Consider the Sturm - Liouville problem:
$$y''+\lambda y=0,$$ $$ y(0)=c\pi y'(\pi)-y(\pi)=0$$
(a) Find the condition $c$ must satisfy, so that the problem has negative eigenvalues.
(b) How many are the negative eigenlaues (in case they exist)?
(c) For $c=1$, prove that $\displaystyle 1<\lambda_2-\lambda_1<\frac{9}{4}$, where $\lambda_1,~\lambda_2$ are the first two eigenvalues of the problem above.
Attempt. (a) $$\lambda \int y^2dx=-\int y''ydx=\ldots=\int(y')^2dx-c\pi (y'(\pi))^2,$$ therefore the condition $c$ must satisfy is $\int(y')^2dx<c\pi (y'(\pi))^2$ for all eigenfunctions $y$ (although I guess a condition should be independent of $\lambda,~y$).
(b) According to the theory, there are infinitely countably many (negative) eigenvalues.
(c) I was thinking of the equation of $(i)$, but didn t get me anywhere.
Thank you!
Every non-trivial solution of $y''+\lambda y=0$ with $y(0)=0$ is a scalar multiple of the solution where $y(0)=0$, $y'(0)=1$, which has unique solution $$ f_{\lambda}(x) = \frac{\sin(\sqrt{\lambda}x)}{\sqrt{\lambda}}. $$ (The solution at $\lambda=0$ is the limit of the above as $\lambda\rightarrow 0$, which is $f_0(x)=x$.)

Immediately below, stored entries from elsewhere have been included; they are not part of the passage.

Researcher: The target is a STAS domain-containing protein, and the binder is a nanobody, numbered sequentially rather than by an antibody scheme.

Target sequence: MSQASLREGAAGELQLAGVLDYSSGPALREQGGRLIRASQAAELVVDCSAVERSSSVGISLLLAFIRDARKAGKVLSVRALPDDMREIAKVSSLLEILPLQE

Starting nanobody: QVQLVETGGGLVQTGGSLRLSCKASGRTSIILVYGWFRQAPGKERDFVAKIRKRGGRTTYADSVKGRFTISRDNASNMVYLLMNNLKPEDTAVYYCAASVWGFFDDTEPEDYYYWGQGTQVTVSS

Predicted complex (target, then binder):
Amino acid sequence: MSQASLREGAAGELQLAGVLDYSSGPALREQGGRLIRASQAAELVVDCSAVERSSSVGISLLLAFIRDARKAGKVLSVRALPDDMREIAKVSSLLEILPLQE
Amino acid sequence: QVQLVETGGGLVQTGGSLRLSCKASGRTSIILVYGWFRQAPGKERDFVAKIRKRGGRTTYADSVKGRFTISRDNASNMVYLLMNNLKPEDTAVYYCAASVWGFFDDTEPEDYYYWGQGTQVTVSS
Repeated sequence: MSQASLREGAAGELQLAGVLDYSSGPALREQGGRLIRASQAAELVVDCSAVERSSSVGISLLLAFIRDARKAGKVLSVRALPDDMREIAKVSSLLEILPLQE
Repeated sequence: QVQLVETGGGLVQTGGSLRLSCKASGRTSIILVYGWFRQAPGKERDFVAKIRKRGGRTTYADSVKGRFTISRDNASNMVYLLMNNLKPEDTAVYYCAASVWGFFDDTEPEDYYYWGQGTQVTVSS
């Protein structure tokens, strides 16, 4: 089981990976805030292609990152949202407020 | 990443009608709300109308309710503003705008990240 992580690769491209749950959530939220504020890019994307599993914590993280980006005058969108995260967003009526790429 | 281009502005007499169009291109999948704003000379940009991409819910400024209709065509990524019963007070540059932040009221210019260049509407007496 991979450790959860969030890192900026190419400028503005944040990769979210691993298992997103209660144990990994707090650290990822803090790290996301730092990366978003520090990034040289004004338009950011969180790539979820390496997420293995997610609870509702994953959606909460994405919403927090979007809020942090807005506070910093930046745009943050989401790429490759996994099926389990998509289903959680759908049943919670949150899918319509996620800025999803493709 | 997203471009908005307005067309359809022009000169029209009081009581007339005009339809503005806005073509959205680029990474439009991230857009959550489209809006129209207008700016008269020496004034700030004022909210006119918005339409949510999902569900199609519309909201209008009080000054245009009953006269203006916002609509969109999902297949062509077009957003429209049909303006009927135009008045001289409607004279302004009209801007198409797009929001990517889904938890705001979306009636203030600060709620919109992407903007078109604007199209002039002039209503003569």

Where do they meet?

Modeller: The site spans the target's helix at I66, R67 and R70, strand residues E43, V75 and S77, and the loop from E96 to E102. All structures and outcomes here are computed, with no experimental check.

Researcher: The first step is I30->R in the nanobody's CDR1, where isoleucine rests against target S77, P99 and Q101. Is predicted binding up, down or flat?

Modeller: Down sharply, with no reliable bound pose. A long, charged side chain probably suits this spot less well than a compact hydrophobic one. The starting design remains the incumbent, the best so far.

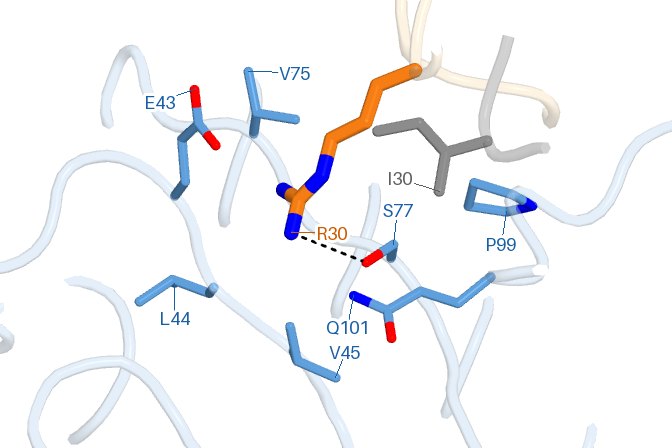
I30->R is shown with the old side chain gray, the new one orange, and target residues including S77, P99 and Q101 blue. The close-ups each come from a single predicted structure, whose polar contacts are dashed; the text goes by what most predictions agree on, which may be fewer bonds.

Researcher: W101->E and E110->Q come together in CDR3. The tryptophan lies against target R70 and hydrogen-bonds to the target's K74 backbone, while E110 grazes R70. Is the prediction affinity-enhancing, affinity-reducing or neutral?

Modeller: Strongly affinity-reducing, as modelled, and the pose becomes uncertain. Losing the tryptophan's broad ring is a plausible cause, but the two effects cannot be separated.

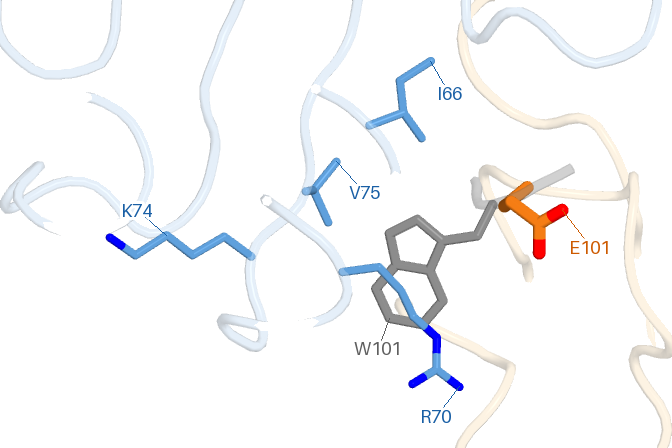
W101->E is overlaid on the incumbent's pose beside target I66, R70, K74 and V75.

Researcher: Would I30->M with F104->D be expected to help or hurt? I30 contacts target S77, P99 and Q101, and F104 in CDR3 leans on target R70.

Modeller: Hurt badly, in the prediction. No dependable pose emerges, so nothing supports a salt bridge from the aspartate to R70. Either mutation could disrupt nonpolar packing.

Therefore, the eigenvalue equation with $c\pi y'(\pi)-y(\pi)$ and $y(0)=0$ has a non-trivial solution iff $\lambda$ satisfies the power series equation $$ 0=c\pi f_{\lambda}'(\pi)-f_{\lambda}(\pi)= c\pi\cos(\sqrt{\lambda}\pi)-\frac{\sin(\sqrt{\lambda}\pi)}{\sqrt{\lambda}}. $$ The equation where $\lambda=0$ is a limit of the above equation, which is $$ c\pi - \pi = 0 \implies c = 1. $$ So $\lambda=0$ is a solution iff $c=1$. There is never such a solution where $\cos(\sqrt{\lambda}\pi)=0$, even if $c=0$, because that would require $\sin(\sqrt{\lambda}\pi)=0$ and $\cos(\sqrt{\lambda}\pi)=0$. Eliminating such cases gives an equivalent equation $$ \tan(\sqrt{\lambda}\pi)=c\sqrt{\lambda}\pi $$ The only solutions $\lambda$ must be real because the Sturm-Liouville problem has only real eigenvalues $\lambda$. There are infinitely many positive real values of $\sqrt{\lambda}$ satisfying the above, which is easily seen by overlaying the graphs of the two sides and looking for intersections. Nothing is gained by looking at the negative solutions $\sqrt{\lambda}$ because only the squares of the solutions determine $\lambda$. The negative values of $\lambda$ are determined by the imaginary solutions $\sqrt{\lambda}$, and only $\sqrt{\lambda}=i\rho$ for $\rho > 0$ need be considered because the eigenvalues $\lambda$ are squares of such $i\rho$ solutions. Substituting into the equation gives $$ \tan(i\pi\rho) = c\pi i\rho \\ \tanh(\rho\pi)=c\pi\rho. $$ Looking at the graph of $\tanh(\rho\pi)$ for $\rho > 0$, there can never be more than one solution of the above, and the borderline case is where $y=\tanh(\rho\pi)$ and $y=c\pi\rho$ are tangent at the origin, which is where $$ \pi = c\pi \implies c = 1. $$ For $0 < c < 1$ there is exactly one positive solution $\rho$, which gives rise to one negative eigenvalue $\lambda=(i\rho)^2 = -\rho^2$. So there is a negative eigenvalue iff $0 < c < 1$, and there is only one in that case.